В течение долгого времени королева убеждала Алису в том, что она не должна спешить выходить замуж, пока ее не заставят определенные обстоятельства. Она считала дочь самой милой, доброжелательной и отзывчивой из всех своих детей и даже представить себе не могла, как будет жить без нее. «Я не позволю ей выходить замуж, — писала она королю Леопольду в апреле 1859 г., — насколько хватит моих сил». Но потом принцесса познакомилась с принцем Людвигом, и все изменилось. Правда, лорд Кларендон считал принца «скучным» человеком, воспитанным в «скучной и неинтересной семье», в «скучной и неинтересной стране», однако принцесса Алиса придерживалась иного мнения, а королева была просто в восторге от будущего зятя. Для нее он был добрым, скромным и хорошо воспитанным молодым человеком, который слишком заметно краснел при одном, лишь упоминании имени своей будущей жены. Он показался ей «приятным, веселым, довольно остроумным и к тому же весьма любознательным человеком, который проявлял интерес к самым разнообразным вещам и был неплохим собеседником».

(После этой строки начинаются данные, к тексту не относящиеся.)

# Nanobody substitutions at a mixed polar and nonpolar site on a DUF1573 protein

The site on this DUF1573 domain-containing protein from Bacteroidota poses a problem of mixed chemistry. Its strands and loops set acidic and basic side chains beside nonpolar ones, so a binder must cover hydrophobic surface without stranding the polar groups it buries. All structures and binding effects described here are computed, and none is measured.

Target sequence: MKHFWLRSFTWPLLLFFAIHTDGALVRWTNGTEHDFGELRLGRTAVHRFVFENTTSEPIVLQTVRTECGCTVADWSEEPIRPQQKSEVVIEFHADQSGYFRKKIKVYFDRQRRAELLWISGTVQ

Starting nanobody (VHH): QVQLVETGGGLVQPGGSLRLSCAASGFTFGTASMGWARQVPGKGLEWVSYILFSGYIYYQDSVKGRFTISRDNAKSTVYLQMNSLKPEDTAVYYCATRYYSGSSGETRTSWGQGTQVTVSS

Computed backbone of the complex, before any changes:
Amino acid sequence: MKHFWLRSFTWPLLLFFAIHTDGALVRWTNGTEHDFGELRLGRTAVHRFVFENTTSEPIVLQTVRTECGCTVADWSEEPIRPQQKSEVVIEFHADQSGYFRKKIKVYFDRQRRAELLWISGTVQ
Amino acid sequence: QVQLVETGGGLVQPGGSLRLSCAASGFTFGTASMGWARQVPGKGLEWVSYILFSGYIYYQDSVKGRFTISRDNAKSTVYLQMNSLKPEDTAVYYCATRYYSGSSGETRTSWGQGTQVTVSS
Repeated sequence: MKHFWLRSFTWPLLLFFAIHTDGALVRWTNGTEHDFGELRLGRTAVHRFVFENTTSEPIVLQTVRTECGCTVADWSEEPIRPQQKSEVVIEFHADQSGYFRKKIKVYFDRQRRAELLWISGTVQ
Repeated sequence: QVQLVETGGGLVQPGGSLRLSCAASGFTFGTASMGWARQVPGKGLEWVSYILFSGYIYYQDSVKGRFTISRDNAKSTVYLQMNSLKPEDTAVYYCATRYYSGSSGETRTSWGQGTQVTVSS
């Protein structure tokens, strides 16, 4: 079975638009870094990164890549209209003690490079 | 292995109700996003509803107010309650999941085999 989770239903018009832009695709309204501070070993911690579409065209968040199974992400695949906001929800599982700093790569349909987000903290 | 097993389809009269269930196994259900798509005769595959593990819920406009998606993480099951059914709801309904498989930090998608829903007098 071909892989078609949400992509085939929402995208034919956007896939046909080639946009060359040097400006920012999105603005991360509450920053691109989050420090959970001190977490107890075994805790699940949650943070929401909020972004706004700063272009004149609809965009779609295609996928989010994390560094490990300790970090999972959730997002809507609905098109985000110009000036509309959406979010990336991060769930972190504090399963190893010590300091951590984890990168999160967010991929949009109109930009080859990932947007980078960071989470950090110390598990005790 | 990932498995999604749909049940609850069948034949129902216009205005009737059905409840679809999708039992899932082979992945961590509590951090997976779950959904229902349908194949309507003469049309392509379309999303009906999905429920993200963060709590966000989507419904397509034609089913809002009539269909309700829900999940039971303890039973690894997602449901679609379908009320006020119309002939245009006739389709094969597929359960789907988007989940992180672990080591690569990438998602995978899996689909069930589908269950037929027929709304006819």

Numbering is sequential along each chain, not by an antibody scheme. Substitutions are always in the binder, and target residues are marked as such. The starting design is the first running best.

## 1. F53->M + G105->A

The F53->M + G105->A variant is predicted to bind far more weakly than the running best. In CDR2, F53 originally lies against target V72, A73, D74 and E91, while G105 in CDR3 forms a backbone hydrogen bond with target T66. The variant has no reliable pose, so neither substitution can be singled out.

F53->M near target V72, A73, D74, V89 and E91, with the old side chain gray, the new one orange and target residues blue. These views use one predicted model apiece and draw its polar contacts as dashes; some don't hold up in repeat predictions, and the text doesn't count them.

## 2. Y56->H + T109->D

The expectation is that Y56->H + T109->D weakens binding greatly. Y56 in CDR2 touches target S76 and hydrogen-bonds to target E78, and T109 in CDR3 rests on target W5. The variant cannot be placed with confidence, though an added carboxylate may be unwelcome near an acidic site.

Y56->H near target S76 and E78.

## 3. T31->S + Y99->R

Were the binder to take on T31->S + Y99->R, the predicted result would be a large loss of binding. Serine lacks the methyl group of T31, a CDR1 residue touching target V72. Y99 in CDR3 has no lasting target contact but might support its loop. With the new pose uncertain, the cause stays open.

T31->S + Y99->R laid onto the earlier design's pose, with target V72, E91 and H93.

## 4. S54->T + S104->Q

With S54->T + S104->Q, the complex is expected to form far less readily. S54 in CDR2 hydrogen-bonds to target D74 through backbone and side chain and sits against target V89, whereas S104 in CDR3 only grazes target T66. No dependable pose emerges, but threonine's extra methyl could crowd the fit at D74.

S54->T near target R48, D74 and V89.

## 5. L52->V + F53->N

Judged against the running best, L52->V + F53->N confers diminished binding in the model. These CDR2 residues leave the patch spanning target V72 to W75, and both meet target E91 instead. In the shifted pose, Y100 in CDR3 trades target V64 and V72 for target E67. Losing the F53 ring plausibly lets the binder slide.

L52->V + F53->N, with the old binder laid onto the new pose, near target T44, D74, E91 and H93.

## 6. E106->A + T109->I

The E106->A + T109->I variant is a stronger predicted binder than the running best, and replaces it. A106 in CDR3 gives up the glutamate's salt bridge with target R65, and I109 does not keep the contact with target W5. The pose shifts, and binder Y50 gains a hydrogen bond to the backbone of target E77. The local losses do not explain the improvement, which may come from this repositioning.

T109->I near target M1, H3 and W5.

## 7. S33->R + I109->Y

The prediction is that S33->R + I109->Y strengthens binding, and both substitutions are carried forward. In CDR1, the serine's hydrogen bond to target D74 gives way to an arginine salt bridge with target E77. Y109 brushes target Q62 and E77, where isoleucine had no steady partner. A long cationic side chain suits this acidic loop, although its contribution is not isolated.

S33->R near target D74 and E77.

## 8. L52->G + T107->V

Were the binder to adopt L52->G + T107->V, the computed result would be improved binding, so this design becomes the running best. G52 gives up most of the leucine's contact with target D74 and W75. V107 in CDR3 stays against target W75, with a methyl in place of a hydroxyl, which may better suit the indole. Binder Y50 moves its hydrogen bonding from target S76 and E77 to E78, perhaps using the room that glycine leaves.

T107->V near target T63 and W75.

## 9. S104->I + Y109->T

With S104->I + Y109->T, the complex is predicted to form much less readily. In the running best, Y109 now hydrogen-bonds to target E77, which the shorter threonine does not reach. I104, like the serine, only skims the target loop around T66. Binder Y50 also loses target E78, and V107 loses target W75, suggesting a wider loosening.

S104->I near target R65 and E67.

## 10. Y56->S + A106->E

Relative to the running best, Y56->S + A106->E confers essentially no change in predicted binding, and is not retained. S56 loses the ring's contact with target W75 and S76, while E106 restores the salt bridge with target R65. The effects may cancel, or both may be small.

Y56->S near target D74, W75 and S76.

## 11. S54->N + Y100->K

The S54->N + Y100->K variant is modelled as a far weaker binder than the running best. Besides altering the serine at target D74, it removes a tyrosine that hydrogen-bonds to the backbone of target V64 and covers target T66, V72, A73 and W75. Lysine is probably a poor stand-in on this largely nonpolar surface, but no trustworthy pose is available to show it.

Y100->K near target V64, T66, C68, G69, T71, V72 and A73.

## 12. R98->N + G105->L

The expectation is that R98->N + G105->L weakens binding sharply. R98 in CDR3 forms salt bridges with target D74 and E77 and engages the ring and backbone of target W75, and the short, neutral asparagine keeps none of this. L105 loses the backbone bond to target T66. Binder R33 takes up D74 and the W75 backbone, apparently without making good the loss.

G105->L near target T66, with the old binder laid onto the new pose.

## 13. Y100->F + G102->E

Правда, герцогиня Кембриджская сочла его неподходящей парой для прекрасной принцессы, но королева резонно заметила, что «самые подходящие браки» далеко не всегда оказываются самым счастливыми, а чаще всего вызывают со временем массу разочарований. Лучше тысячу раз подумать, считала она, чем опрометчиво выйти замуж, а потом горько сожалеть об этом. Она давно была уверена: ни в коем случае нельзя выходить замуж просто ради брака. Это правило она вдалбливала своим детям всю жизнь, а потом с такой же настойчивостью высказывала подобную точку зрения своим внукам.
«Я очень хорошо знаю, — писала она Виктории, дочери принцессы Алисы, — что ты не хочешь вступать в брак ради самого брака. Я уверена, мое дорогое дитя, что ты никогда не пойдешь на это, а твоя мама просто сходит с ума от такой перспективы. Но это немецкий образ мыслей... Я уже говорила твоему дорогому папе, что ты еще слишком молода для этого и что твоя первейшая обязанность заключается в том, чтобы оставаться с ним и быть добропорядочной «хозяйкой дома», как это делают многие старшие дочери, когда Господь отнимает у них любимую мамочку».
Однако когда подошел день бракосочетания принцессы Алисы, королева не стала скрывать, что ужасно боится этого. Как и во время свадьбы принца Уэльского, она пряталась от посторонних глаз и утешалась в обществе своих четырех сыновей, которые постоянно окружали ее в Осборне. Однако 1 июля 1862 г. свадебная церемония все же вынудила ее показаться на людях. После свадьбы королева долго плакала, а потом написала письмо дочери, в котором пожаловалась на свою судьбу и еще раз выразила пожелание, чтобы она как можно чаще бывала в Англии. Тем более что, по ее мнению, в этом самом Дармштадте ей просто нечего делать, а со стороны Людвига и его семьи было просто непозволительным эгоизмом держать при себе принцессу Алису. Иначе говоря, она должна быть с матерью ровно столько, сколько позволят ей семейные обстоятельства. «Замужняя дочь, — писала она, — должна жить со мной, а не оглядываться по сторонам в поисках помощи и поддержки и изнывать от тоски по родительскому дому».